Copy each line containing the word "peptidase" from the records that follow, please.

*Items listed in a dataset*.
━━━━━━━━━━━━━━━━━━━━━━━━━━━━━━
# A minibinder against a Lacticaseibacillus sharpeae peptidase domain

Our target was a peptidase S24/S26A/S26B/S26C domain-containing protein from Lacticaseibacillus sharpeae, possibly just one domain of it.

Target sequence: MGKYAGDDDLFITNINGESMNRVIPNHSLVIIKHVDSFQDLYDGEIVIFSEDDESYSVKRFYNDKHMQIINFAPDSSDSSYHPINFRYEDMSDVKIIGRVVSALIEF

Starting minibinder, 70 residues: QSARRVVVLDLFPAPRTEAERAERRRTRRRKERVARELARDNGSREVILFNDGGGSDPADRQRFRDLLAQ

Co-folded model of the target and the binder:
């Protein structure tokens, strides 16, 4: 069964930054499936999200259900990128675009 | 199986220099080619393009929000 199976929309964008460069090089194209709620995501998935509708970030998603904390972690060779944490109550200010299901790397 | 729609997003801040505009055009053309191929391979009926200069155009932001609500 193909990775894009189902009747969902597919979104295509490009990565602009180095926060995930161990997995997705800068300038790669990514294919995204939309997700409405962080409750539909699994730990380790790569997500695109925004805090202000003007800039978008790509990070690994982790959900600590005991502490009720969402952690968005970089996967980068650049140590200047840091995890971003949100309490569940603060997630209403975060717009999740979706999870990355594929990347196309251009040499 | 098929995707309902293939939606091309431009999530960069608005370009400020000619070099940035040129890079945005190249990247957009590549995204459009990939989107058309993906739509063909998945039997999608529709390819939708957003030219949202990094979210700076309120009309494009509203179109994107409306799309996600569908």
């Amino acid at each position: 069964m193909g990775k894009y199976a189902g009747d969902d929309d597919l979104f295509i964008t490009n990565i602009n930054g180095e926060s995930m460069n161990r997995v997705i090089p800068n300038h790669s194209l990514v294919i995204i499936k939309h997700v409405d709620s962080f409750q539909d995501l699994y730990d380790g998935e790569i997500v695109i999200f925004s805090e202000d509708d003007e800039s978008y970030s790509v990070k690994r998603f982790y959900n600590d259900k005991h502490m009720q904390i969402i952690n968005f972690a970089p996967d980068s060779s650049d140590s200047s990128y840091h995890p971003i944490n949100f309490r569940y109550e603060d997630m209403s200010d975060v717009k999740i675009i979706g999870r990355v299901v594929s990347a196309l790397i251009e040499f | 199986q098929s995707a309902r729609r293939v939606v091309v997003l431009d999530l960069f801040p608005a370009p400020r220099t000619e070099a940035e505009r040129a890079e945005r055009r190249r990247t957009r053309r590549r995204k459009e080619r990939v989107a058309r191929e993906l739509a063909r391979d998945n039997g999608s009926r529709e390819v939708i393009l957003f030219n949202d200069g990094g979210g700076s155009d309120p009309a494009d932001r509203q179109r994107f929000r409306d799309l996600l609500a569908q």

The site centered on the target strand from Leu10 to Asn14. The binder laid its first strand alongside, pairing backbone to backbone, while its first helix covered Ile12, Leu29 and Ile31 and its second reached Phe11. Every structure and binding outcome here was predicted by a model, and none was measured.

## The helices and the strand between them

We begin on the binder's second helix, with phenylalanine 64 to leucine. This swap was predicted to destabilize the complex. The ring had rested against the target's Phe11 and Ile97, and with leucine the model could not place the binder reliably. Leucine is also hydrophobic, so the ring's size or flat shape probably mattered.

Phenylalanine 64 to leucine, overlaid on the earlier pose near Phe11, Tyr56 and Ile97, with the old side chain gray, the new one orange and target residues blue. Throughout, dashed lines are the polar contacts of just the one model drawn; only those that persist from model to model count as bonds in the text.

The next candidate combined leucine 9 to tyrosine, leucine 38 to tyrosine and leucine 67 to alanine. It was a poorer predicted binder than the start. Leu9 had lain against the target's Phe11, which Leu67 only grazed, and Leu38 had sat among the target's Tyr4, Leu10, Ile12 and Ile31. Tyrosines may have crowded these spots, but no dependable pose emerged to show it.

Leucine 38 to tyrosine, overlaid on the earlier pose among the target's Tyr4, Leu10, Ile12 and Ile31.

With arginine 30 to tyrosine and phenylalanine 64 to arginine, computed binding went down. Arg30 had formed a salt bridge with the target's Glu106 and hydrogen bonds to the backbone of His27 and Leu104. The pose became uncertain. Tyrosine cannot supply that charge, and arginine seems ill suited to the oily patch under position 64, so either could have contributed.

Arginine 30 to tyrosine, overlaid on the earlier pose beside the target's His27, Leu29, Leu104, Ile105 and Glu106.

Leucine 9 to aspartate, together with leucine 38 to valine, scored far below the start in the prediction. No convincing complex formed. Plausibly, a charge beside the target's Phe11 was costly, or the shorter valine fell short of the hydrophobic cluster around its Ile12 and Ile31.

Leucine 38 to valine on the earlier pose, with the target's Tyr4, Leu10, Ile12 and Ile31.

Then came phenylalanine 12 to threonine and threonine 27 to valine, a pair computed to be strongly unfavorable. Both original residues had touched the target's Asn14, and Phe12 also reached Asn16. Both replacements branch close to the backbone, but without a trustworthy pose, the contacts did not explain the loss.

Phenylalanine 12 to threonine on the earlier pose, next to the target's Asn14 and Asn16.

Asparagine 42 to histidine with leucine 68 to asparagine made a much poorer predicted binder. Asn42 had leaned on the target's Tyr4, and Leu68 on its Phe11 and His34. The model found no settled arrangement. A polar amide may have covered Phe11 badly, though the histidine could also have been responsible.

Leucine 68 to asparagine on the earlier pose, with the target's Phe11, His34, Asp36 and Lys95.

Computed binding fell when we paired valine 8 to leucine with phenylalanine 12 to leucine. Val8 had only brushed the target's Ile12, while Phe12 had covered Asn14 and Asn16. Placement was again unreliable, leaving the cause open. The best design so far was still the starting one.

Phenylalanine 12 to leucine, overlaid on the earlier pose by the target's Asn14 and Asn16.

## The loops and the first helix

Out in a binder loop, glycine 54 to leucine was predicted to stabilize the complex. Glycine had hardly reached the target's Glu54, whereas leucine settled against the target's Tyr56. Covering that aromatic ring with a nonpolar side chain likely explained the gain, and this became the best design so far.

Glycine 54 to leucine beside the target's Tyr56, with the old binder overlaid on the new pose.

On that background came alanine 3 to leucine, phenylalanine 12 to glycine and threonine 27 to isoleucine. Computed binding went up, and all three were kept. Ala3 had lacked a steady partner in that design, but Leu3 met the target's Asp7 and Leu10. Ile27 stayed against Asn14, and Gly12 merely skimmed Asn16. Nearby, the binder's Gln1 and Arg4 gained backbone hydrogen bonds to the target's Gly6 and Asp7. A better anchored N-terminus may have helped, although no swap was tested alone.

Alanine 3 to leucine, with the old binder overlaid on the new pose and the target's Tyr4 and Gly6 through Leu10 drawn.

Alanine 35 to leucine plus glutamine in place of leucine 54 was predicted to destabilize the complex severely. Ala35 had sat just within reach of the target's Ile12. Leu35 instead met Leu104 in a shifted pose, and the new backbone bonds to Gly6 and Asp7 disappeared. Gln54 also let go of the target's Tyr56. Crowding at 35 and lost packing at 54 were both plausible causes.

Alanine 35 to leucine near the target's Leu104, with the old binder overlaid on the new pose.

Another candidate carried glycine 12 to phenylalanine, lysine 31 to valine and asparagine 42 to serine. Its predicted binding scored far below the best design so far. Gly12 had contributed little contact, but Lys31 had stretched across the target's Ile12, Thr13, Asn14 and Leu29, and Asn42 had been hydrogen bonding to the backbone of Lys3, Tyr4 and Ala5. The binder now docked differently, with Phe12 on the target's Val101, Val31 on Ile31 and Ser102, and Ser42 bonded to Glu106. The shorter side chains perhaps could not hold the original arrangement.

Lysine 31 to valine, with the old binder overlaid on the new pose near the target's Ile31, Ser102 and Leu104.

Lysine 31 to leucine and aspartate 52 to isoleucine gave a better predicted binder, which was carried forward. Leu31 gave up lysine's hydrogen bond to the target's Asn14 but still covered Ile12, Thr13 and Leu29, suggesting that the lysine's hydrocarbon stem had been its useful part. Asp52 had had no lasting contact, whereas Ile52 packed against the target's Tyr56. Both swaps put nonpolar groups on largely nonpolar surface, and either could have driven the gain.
━━━━━━━━━━━━━━━━━━━━━━━━━━━━━━
*Response*.
# A minibinder against a Lacticaseibacillus sharpeae peptidase domain
Our target was a peptidase S24/S26A/S26B/S26C domain-containing protein from Lacticaseibacillus sharpeae, possibly just one domain of it.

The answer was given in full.